Studio album by Eliane Elias
- Released: 1986
- Recorded: October 22–24, 1986
- Studio: RPM Studios, New York City
- Genre: Jazz
- Length: 59:29
- Label: Denon Records CY-1569
- Producer: Christine Martin, Eliane Elias

Eliane Elias chronology
| Amanda (1985) | Illusions (1986) | Cross Currents (1987) |

= Illusions (Eliane Elias album) =

Illusions is the first album featuring Brazilian jazz pianist and singer Eliane Elias as a leader. The record was released in 1986 on the Denon label.

Professional ratings
Review scores
| Source | Rating |
| AllMusic |  |
| The Penguin Guide to Jazz on CD |  |
| The Virgin Encyclopedia of Jazz |  |

==Reception==
Scott Yanow of Allmusic noted "Eliane Elias' debut as a leader ... finds her abandoning the electric keyboards in favor of acoustic piano.

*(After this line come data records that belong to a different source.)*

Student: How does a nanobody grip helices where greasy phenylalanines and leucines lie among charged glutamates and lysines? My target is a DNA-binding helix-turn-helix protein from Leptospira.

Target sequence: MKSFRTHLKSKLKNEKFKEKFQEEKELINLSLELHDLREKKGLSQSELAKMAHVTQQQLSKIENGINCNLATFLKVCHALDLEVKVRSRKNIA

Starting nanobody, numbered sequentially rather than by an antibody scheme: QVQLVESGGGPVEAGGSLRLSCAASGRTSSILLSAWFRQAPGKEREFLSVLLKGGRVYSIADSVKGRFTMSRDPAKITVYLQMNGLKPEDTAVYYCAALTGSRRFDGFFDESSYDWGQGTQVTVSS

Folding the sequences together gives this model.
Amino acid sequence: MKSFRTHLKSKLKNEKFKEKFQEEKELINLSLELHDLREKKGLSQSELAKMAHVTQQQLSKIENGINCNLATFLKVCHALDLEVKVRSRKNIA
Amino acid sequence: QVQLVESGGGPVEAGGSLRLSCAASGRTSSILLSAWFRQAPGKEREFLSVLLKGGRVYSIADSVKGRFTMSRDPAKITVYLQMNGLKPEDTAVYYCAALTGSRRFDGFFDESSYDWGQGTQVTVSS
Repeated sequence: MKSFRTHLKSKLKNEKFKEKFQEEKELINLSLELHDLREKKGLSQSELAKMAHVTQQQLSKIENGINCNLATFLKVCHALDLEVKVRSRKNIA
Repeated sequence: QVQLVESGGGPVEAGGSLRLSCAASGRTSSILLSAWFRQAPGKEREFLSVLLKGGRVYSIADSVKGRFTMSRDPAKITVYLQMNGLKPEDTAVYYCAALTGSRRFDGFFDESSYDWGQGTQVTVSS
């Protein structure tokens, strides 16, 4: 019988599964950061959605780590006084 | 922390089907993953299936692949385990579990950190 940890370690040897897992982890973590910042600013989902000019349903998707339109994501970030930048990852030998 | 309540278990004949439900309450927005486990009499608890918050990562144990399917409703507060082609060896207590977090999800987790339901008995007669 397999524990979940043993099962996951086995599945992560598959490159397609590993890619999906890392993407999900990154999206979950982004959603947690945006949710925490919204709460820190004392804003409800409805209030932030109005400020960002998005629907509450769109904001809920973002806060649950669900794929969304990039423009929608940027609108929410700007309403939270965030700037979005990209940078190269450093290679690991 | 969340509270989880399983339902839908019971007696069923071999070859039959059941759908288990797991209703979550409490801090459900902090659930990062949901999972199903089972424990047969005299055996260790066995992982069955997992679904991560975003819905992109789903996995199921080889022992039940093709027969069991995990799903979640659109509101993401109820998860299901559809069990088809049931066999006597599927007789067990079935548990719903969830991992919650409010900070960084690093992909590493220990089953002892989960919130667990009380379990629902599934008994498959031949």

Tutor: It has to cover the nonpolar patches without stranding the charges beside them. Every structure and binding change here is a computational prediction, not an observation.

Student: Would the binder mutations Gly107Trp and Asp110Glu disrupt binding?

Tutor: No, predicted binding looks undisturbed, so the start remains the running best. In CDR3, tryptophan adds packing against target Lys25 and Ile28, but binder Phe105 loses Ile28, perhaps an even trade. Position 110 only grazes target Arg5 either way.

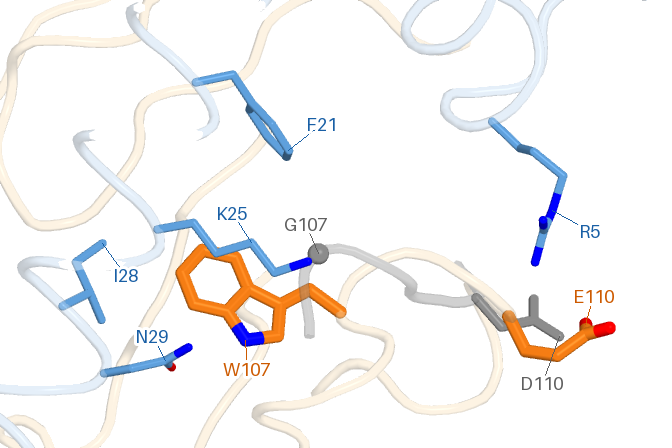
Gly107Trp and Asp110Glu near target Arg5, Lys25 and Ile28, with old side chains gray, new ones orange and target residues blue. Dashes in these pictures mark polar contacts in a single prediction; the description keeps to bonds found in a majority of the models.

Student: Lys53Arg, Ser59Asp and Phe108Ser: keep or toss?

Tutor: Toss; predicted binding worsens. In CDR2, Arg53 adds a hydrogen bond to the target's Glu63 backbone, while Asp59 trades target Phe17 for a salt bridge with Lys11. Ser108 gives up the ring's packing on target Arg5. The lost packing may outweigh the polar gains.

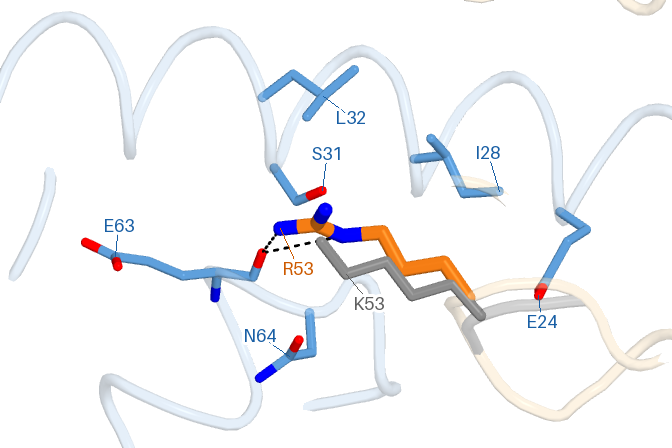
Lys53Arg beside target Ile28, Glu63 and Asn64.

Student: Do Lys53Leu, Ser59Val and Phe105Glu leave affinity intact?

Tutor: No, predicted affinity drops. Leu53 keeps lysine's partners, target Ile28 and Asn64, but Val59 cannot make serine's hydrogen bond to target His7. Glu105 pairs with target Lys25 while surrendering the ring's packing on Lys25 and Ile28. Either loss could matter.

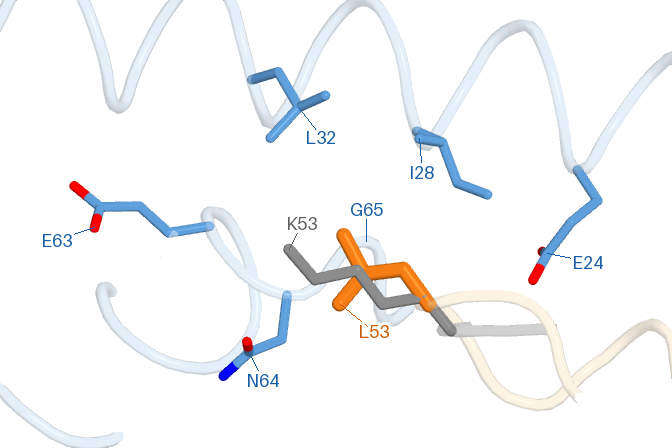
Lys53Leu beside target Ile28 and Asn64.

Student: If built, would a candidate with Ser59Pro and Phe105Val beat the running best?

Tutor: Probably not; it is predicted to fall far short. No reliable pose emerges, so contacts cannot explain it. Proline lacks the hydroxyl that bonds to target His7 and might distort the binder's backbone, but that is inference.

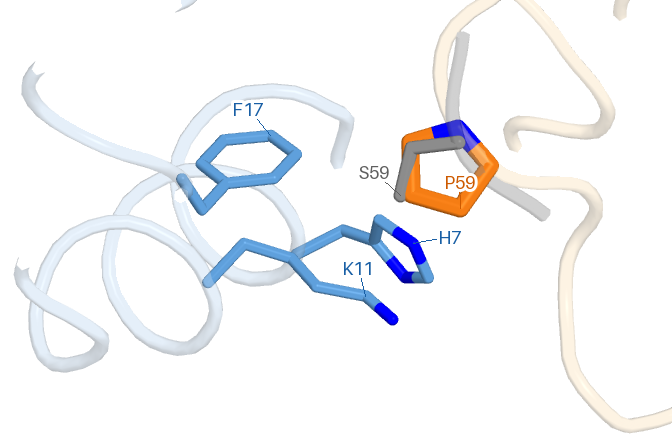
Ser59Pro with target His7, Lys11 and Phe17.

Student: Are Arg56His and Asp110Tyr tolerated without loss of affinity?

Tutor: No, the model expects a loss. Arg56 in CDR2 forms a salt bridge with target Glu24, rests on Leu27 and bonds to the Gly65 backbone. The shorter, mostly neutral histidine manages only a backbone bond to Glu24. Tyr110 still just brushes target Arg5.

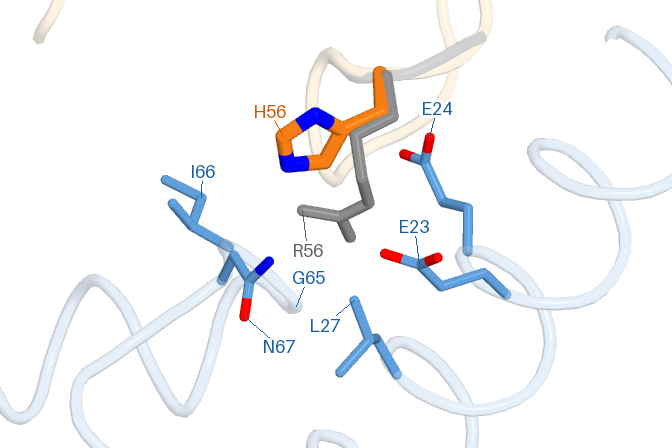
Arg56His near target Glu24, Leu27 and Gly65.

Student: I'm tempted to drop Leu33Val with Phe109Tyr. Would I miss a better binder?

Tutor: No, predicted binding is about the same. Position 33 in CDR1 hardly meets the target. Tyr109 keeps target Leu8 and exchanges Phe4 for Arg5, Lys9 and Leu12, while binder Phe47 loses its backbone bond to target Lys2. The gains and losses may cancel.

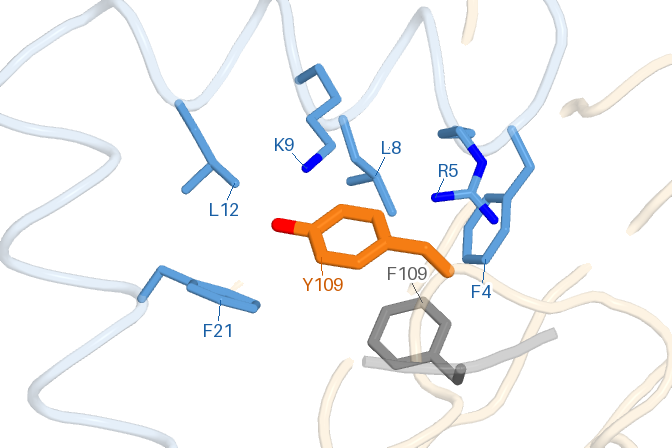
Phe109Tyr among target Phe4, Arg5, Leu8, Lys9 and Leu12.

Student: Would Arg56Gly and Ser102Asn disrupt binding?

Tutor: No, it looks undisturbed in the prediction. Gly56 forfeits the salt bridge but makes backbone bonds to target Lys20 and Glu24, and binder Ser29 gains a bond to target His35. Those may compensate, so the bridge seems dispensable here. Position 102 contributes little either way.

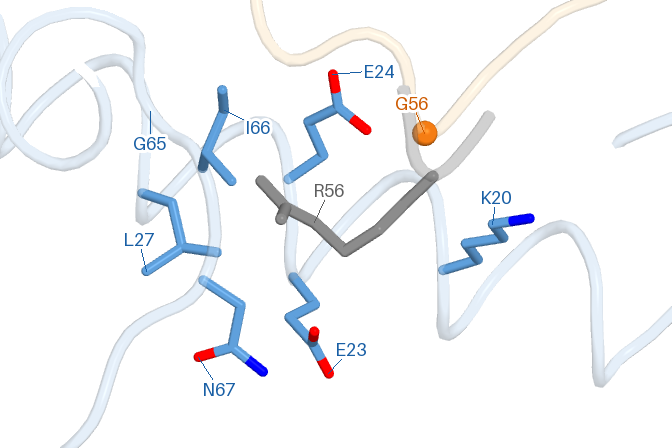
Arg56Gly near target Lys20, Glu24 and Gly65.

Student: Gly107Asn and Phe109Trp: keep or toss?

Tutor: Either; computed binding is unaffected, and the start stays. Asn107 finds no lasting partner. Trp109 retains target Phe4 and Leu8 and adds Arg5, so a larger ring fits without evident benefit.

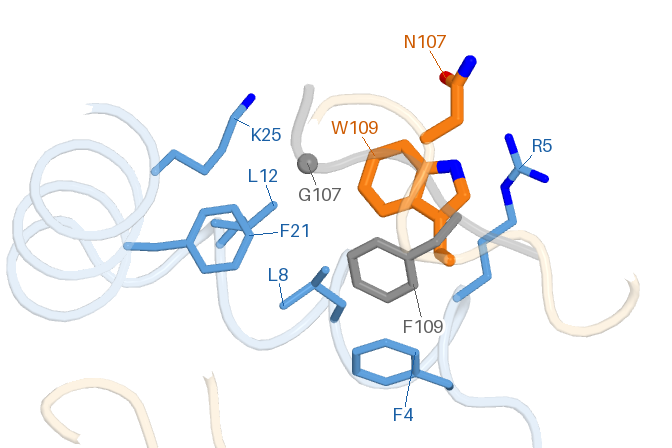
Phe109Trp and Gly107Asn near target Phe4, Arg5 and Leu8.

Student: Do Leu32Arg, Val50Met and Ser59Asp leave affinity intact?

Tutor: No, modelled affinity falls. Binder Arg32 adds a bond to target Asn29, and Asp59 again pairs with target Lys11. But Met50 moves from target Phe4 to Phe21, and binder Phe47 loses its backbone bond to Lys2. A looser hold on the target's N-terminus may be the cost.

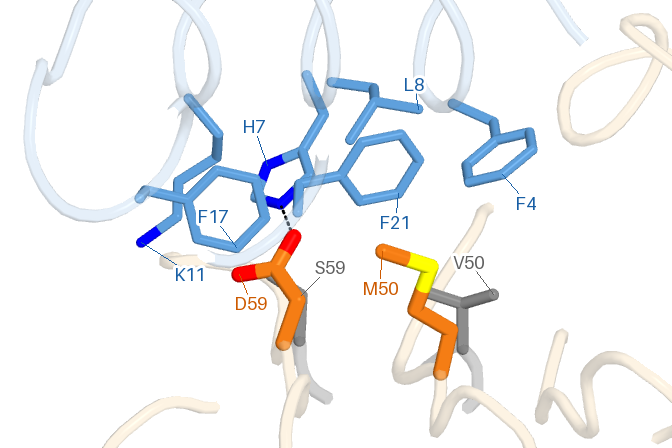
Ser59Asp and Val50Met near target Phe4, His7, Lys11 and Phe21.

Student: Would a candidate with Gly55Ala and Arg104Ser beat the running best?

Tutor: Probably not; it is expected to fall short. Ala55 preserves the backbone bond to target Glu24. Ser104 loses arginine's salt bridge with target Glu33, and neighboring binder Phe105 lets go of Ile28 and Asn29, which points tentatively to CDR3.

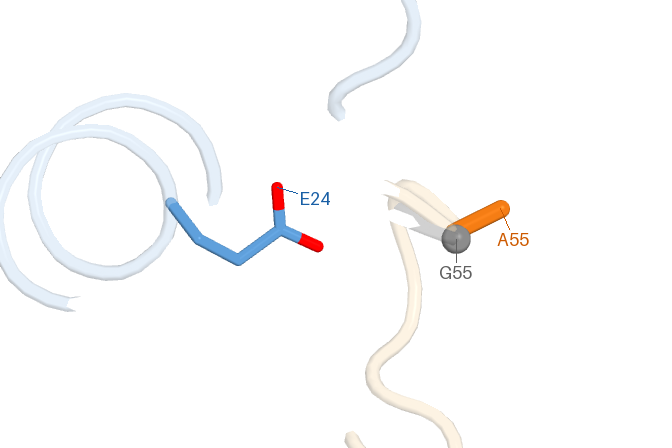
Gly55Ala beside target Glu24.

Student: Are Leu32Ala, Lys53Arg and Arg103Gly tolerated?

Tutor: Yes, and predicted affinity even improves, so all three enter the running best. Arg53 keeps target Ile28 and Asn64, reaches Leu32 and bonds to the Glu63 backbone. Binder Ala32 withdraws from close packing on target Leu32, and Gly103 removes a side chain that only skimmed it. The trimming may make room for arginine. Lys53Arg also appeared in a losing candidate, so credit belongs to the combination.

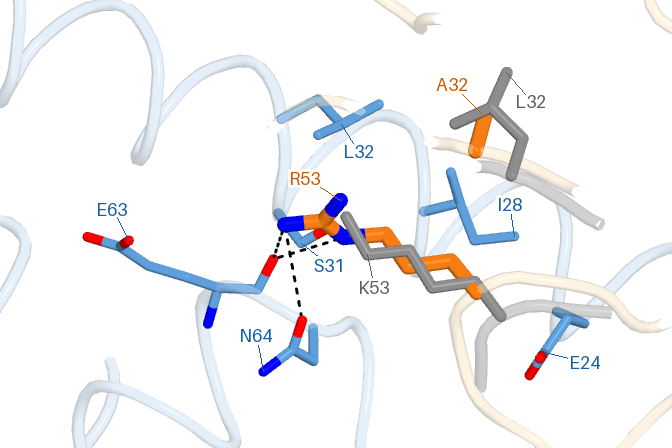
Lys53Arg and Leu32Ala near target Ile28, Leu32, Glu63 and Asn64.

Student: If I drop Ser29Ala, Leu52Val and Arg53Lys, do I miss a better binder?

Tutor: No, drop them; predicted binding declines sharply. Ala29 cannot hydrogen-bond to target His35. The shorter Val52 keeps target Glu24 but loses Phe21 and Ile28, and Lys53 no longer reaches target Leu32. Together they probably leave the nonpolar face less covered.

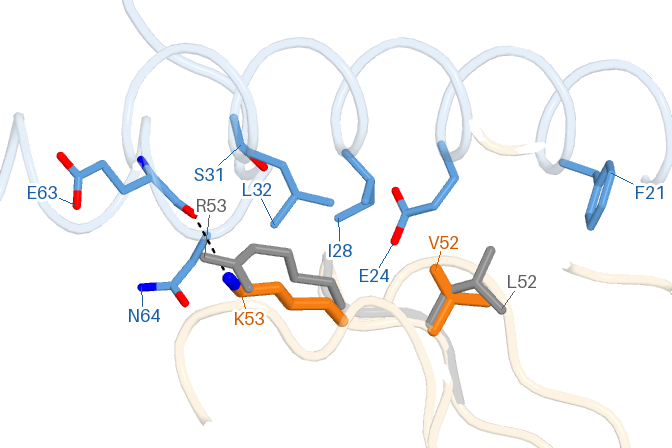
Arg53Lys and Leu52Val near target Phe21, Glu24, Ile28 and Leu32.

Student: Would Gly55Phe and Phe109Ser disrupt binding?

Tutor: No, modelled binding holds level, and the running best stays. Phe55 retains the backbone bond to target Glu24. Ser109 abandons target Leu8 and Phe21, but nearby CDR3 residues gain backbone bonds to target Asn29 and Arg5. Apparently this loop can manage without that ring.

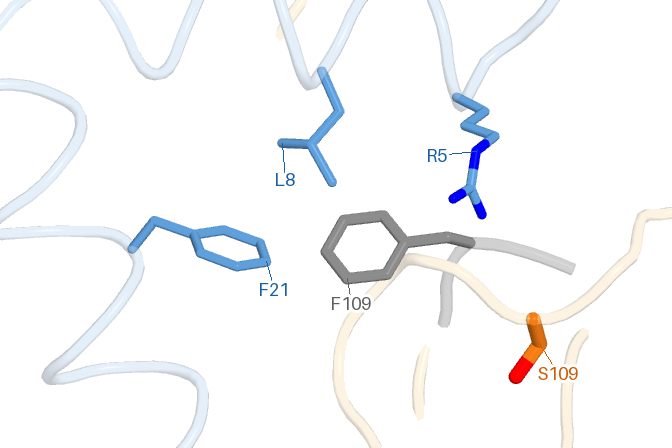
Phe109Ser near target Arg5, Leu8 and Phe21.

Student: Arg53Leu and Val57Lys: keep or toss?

A fine start to a significant solo career."

==Track listing==

| No. | Title | Writer(s) | Length |
|---|---|---|---|
| 1. | "Choro" | Amilton Godoy | 5:41 |
| 2. | "Through the Fire" | David Foster, Tommy Keane, Cynthia Weil | 6:05 |
| 3. | "Illusions" | Eliane Elias | 7:09 |
| 4. | "Moments" | Eliane Elias | 5:53 |
| 5. | "Falling in Love with Love" | Richard Rodgers, Lorenz Hart | 6:23 |
| 6. | "Iberia" | Eliane Elias | 10:26 |
| 7. | "Loco Motif" | Eliane Elias | 5:41 |
| 8. | "Sweet Georgie Fame" | Blossom Dearie, Sandra Harris | 5:43 |
| 9. | "Chan's Song" | Stevie Wonder, Herbie Hancock | 5:43 |
| Total length: |  |  | 59:29 |

==Personnel==
- Eliane Elias – piano
- Stanley Clarke – bass (1, 2)
- Lenny White – drums (1, 2)
- Eddie Gómez – bass (3–9)
- Al Foster – drums (4–6, 8, 9)
- Steve Gadd – drums (3, 7)
- Toots Thielemans – harmonica (4, 9)

==Chart performance==
Illusions peaked at #1 Radio & Records in September 1987 on the Contemporary Jazz chart.